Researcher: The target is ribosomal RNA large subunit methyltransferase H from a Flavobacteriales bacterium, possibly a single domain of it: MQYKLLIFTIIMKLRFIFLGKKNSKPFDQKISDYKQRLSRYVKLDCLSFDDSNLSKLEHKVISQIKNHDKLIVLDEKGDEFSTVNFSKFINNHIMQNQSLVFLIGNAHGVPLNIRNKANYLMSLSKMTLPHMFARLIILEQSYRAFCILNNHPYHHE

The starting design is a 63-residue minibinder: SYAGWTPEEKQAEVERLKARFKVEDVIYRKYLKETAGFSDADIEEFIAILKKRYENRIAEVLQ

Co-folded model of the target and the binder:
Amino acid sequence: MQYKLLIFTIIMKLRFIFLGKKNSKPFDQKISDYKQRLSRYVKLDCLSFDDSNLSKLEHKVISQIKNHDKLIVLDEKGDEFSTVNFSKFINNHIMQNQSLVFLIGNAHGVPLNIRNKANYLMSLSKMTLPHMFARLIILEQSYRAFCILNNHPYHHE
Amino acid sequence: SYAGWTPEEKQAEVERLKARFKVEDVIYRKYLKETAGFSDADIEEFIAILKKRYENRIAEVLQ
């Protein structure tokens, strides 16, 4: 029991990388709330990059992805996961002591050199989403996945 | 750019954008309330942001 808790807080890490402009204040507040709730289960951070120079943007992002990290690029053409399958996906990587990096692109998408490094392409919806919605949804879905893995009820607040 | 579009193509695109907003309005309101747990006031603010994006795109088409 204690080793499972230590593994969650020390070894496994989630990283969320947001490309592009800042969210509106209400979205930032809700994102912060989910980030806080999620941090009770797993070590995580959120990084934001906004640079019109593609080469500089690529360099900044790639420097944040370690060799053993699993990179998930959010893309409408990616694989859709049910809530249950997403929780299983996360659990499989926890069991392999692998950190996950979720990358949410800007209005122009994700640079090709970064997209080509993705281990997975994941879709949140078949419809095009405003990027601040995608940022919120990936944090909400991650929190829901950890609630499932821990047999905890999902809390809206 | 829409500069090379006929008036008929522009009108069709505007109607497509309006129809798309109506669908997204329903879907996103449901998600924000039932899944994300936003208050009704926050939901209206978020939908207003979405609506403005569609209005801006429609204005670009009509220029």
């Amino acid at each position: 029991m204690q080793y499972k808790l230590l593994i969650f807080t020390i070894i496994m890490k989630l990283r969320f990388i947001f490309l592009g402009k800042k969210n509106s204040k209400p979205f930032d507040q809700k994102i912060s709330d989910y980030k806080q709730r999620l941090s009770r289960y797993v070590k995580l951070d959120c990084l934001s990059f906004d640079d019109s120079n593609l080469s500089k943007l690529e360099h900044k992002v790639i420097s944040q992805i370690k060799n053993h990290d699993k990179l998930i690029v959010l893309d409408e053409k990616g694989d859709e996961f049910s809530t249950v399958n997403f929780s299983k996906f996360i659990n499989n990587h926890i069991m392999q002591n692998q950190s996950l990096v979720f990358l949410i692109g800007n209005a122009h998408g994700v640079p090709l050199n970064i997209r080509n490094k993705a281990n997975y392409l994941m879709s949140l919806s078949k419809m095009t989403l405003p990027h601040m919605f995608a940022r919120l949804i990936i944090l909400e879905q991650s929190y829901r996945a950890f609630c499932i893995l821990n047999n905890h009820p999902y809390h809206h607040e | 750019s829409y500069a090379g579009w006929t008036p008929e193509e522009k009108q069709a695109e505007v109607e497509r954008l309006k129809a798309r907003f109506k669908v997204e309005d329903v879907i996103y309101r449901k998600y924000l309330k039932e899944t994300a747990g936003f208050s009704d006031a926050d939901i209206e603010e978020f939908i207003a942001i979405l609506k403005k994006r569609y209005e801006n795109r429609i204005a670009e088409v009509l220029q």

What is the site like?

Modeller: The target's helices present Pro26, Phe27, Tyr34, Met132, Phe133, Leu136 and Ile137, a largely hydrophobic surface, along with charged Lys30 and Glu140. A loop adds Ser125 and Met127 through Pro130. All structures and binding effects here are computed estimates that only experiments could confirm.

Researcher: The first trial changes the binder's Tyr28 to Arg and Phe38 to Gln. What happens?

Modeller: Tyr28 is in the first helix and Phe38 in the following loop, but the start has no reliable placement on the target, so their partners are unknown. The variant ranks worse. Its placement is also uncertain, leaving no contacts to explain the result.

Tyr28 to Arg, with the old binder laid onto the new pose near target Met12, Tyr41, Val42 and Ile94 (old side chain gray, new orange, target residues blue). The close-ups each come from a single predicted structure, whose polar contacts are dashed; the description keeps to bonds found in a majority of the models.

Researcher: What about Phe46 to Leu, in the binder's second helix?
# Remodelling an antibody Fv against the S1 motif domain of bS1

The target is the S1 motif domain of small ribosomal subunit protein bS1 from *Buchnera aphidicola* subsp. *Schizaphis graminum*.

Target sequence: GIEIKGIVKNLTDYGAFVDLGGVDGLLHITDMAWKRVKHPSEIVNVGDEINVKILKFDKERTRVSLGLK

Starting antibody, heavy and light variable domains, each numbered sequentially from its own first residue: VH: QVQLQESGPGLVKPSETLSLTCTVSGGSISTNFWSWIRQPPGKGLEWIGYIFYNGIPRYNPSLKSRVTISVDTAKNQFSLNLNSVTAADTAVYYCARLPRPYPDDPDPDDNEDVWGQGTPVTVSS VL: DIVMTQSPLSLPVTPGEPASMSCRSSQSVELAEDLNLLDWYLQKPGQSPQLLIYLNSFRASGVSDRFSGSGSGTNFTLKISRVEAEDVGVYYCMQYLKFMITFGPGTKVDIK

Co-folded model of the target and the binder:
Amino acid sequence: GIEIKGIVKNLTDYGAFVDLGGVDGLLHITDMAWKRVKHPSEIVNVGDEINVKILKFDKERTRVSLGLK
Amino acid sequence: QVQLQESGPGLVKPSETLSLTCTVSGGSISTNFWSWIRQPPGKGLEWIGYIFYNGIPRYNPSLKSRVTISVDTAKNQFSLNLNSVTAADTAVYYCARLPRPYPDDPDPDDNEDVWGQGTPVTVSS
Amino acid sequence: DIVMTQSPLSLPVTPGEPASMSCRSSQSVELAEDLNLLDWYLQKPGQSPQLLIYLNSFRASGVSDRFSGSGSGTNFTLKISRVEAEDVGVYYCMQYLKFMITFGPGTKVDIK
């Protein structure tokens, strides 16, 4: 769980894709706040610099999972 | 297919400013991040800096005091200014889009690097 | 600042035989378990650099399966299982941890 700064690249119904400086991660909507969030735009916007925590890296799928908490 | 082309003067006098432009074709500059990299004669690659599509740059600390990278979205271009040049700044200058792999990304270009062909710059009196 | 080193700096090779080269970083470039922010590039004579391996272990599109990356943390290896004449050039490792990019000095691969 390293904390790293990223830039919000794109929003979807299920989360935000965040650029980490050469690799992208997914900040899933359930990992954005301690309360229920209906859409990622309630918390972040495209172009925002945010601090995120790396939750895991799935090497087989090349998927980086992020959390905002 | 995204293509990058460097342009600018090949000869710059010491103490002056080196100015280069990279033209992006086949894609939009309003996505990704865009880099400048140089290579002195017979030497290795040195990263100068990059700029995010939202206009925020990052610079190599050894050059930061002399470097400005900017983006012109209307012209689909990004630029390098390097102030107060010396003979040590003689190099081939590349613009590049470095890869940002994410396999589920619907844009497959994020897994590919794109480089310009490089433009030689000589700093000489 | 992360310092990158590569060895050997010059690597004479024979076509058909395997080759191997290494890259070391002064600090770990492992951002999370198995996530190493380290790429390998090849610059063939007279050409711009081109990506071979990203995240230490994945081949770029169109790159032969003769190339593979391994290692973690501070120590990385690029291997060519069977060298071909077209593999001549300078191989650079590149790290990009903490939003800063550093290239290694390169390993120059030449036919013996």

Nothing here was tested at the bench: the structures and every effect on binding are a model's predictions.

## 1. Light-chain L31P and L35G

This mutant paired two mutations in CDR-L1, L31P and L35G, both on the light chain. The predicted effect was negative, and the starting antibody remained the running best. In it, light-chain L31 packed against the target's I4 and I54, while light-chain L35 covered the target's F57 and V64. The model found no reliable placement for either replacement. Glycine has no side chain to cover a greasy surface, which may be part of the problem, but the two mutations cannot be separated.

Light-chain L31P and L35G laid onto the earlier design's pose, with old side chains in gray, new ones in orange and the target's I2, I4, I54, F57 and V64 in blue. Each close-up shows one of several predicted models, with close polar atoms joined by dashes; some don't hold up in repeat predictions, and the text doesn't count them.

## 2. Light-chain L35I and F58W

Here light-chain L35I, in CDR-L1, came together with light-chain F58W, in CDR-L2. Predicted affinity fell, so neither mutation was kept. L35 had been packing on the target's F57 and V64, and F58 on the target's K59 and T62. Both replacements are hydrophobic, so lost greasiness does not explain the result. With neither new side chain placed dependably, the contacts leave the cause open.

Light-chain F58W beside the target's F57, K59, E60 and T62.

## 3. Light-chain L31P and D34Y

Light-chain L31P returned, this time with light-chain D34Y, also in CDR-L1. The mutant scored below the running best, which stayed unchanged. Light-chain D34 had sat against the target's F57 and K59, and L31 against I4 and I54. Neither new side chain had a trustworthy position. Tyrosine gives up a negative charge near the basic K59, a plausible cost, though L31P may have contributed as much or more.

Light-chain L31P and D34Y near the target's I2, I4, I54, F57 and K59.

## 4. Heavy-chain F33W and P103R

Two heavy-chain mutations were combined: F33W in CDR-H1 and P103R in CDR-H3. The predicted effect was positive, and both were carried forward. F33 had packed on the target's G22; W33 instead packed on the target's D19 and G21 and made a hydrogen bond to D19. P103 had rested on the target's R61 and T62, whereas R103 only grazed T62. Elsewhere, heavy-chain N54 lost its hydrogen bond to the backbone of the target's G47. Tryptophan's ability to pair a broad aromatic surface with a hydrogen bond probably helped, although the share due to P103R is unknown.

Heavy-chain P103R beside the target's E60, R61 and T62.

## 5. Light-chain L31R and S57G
* * *
• _PROBLEM TO SOLVE_
Where does the word "also" show up in the material? Copy out each line that has it.

• _RESPONSE TO THIS TASK_
Modeller: Tyr28 is in the first helix and Phe38 in the following loop, but the start has no reliable placement on the target, so their partners are unknown. The variant ranks worse. Its placement is also uncertain, leaving no contacts to explain the result.
Light-chain L31P returned, this time with light-chain D34Y, also in CDR-L1. The mutant scored below the running best, which stayed unchanged. Light-chain D34 had sat against the target's F57 and K59, and L31 against I4 and I54. Neither new side chain had a trustworthy position. Tyrosine gives up a negative charge near the basic K59, a plausible cost, though L31P may have contributed as much or more.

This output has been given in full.